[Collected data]
------------------------------------

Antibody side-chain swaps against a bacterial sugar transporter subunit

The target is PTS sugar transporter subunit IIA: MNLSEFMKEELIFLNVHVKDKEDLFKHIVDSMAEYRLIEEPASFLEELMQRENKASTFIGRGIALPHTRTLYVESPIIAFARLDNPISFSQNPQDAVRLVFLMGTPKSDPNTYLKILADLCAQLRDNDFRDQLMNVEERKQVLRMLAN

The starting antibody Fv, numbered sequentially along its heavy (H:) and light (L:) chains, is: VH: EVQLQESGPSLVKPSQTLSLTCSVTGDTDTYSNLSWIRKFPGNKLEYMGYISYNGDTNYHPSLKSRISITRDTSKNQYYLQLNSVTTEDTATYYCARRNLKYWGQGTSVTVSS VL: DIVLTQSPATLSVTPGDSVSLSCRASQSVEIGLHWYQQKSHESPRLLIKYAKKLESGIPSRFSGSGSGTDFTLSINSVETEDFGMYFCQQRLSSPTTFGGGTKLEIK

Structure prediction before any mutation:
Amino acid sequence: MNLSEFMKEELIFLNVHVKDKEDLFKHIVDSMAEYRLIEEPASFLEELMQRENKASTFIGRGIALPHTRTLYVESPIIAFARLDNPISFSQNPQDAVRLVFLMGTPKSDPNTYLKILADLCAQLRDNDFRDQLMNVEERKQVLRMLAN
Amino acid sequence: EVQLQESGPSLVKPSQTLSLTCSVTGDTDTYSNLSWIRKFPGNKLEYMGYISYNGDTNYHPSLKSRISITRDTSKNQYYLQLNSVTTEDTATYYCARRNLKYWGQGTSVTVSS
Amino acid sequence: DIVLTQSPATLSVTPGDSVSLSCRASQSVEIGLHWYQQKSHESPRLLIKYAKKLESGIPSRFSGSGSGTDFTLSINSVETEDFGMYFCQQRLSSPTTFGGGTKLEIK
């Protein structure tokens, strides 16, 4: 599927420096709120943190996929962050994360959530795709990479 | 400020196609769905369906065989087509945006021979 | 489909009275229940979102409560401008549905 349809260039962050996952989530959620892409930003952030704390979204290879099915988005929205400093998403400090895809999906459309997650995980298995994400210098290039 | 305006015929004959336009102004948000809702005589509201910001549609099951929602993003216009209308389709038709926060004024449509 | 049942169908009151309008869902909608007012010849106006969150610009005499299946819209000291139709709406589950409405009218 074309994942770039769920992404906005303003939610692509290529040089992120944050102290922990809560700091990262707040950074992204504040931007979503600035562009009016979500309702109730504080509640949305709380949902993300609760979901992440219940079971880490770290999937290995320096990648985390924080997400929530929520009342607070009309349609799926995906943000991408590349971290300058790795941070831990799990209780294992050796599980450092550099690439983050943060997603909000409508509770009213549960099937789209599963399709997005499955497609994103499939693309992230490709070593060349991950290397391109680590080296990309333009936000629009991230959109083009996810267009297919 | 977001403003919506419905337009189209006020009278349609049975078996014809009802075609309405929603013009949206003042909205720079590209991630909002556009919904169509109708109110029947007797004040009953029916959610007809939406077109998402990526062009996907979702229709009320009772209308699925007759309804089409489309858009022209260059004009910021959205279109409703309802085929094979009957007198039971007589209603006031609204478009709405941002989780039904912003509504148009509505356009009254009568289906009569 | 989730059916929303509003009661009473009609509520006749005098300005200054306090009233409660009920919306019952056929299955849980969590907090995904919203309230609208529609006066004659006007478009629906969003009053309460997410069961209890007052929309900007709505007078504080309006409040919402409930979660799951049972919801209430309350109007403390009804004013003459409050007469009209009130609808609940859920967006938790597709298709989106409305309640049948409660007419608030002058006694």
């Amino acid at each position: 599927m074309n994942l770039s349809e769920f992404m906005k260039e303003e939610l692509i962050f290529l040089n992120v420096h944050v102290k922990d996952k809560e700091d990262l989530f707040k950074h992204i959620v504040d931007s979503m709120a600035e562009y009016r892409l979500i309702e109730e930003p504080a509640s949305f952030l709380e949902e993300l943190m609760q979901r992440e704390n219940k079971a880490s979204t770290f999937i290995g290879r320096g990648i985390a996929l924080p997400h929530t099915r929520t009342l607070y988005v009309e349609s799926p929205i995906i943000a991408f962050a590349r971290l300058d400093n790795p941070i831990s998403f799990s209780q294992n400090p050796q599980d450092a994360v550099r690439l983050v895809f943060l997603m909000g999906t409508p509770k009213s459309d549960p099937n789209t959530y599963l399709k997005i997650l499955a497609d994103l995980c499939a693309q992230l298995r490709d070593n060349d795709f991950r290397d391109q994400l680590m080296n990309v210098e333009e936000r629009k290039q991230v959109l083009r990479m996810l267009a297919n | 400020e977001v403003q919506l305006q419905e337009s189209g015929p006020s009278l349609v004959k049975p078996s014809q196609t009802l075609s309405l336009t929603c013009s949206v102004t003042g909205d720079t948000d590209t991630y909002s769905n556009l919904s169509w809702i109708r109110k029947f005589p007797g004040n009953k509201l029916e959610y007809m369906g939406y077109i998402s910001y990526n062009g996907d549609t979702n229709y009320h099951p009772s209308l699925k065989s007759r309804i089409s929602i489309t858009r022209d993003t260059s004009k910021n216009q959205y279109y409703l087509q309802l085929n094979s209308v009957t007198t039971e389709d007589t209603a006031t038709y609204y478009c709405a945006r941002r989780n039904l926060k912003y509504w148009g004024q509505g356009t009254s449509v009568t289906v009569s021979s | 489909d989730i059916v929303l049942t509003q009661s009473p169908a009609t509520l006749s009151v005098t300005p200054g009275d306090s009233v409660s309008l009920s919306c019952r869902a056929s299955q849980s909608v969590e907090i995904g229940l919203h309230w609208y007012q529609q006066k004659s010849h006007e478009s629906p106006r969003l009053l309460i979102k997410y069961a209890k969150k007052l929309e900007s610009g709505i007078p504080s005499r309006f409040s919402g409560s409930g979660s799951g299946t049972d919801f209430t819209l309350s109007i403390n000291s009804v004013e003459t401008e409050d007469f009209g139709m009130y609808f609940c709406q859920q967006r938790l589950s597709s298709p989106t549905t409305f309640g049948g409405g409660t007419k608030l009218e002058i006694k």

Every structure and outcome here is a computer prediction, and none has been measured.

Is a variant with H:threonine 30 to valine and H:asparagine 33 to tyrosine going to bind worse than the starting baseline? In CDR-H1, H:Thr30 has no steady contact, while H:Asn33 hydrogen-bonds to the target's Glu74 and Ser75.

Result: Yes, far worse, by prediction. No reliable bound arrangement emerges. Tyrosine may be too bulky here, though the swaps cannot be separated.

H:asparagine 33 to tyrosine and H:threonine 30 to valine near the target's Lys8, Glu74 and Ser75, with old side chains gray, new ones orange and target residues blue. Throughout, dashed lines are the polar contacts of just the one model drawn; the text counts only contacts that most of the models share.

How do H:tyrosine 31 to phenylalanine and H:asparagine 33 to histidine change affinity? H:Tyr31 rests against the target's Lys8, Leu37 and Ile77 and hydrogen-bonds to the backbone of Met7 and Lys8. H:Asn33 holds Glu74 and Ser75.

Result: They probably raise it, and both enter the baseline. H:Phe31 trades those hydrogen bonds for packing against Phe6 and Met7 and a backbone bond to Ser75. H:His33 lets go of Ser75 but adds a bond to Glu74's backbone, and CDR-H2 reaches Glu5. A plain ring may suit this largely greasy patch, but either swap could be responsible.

------------------------------------

* [What you are asked to do]:
Which lines above contain the word "transporter"? Copy each of them.

* [Written answer]:
Antibody side-chain swaps against a bacterial sugar transporter subunit
The target is PTS sugar transporter subunit IIA: MNLSEFMKEELIFLNVHVKDKEDLFKHIVDSMAEYRLIEEPASFLEELMQRENKASTFIGRGIALPHTRTLYVESPIIAFARLDNPISFSQNPQDAVRLVFLMGTPKSDPNTYLKILADLCAQLRDNDFRDQLMNVEERKQVLRMLAN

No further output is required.